(Record extracts begins)
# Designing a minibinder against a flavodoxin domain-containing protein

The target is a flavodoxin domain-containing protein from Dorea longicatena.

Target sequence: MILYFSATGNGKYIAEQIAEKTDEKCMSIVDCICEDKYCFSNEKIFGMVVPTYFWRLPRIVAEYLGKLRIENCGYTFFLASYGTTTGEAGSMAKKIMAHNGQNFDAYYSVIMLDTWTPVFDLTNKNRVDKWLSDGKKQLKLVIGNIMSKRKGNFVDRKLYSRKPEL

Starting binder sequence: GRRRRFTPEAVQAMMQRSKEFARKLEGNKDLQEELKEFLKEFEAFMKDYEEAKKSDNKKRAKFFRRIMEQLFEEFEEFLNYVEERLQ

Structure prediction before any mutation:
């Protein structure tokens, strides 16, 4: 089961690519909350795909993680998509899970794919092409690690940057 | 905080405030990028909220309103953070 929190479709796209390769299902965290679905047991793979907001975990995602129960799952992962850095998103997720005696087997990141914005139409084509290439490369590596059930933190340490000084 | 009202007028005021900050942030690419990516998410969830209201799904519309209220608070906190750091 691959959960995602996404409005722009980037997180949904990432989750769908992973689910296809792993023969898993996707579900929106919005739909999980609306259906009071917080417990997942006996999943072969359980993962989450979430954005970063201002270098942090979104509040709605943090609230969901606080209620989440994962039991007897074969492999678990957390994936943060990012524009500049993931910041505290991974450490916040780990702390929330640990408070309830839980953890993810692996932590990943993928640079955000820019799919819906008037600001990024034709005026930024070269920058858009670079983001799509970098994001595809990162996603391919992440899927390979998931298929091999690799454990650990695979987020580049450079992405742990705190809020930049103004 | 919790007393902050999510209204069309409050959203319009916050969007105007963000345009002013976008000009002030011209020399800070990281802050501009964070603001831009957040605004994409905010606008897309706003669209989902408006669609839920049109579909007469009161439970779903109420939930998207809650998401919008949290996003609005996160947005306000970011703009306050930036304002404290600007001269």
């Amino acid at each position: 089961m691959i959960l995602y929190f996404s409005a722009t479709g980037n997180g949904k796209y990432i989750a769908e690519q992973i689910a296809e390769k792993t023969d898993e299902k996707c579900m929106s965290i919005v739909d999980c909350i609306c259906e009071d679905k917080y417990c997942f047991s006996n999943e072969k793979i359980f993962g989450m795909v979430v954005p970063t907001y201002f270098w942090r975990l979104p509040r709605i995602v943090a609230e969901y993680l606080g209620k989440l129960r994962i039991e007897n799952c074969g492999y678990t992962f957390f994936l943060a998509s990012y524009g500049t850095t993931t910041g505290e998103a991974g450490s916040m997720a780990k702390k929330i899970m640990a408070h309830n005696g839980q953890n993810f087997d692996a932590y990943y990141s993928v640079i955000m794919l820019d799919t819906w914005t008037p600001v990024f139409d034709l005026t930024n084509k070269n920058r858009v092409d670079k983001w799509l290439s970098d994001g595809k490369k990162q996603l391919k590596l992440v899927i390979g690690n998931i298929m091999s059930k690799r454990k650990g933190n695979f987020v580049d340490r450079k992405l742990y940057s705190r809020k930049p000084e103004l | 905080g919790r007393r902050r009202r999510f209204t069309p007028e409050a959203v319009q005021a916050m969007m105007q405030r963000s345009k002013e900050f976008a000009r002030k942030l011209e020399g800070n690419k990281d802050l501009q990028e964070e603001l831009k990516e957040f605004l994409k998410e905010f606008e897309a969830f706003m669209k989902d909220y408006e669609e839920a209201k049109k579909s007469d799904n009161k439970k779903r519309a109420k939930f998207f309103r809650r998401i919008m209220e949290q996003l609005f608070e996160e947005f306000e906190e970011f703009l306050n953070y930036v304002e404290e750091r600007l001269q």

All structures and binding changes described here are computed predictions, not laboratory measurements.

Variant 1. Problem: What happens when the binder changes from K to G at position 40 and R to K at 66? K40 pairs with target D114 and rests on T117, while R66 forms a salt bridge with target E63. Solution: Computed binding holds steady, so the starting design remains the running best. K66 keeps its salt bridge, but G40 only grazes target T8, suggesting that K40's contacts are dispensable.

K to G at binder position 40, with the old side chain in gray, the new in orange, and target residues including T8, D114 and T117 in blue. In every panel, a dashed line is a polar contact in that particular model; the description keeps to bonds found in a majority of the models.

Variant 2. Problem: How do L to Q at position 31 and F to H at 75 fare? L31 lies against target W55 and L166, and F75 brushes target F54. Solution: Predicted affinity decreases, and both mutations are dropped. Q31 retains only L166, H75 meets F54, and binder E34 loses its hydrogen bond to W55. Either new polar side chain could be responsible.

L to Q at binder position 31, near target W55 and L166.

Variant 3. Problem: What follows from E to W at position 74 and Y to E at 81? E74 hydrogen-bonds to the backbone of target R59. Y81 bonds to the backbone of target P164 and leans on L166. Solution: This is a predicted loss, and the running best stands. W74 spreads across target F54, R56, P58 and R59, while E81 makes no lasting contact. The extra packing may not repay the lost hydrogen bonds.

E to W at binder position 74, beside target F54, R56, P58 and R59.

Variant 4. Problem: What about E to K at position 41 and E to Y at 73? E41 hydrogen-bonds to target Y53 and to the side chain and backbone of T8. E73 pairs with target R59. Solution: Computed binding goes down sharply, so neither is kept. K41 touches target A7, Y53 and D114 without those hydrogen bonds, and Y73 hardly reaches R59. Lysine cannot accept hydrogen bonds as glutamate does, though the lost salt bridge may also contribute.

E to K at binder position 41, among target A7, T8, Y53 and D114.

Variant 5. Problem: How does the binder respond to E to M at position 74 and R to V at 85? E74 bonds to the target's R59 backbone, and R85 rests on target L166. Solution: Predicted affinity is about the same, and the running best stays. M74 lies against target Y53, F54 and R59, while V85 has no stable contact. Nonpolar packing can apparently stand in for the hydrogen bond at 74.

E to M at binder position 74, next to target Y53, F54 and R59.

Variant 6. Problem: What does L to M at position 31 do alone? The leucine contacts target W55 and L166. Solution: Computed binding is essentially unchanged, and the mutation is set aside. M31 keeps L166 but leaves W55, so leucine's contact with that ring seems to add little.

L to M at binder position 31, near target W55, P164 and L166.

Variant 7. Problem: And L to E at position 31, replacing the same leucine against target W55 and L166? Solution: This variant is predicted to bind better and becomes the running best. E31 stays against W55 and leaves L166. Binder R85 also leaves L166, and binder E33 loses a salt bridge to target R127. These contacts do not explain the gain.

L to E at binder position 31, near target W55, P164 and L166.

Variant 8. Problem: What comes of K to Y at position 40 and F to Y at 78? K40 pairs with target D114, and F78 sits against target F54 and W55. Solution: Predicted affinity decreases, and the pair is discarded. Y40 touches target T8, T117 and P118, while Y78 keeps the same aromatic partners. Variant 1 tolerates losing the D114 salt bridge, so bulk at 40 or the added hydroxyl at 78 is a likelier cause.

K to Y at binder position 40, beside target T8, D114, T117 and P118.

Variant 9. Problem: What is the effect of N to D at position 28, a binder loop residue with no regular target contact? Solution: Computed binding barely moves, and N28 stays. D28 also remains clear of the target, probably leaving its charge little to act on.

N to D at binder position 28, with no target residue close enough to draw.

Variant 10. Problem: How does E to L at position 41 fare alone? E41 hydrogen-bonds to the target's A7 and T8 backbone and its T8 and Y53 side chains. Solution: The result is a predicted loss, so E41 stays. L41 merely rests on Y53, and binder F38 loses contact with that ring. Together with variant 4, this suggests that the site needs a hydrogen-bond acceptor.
(Record extracts ends)
Report the total of lines above containing the string "about", and write nothing besides it.

2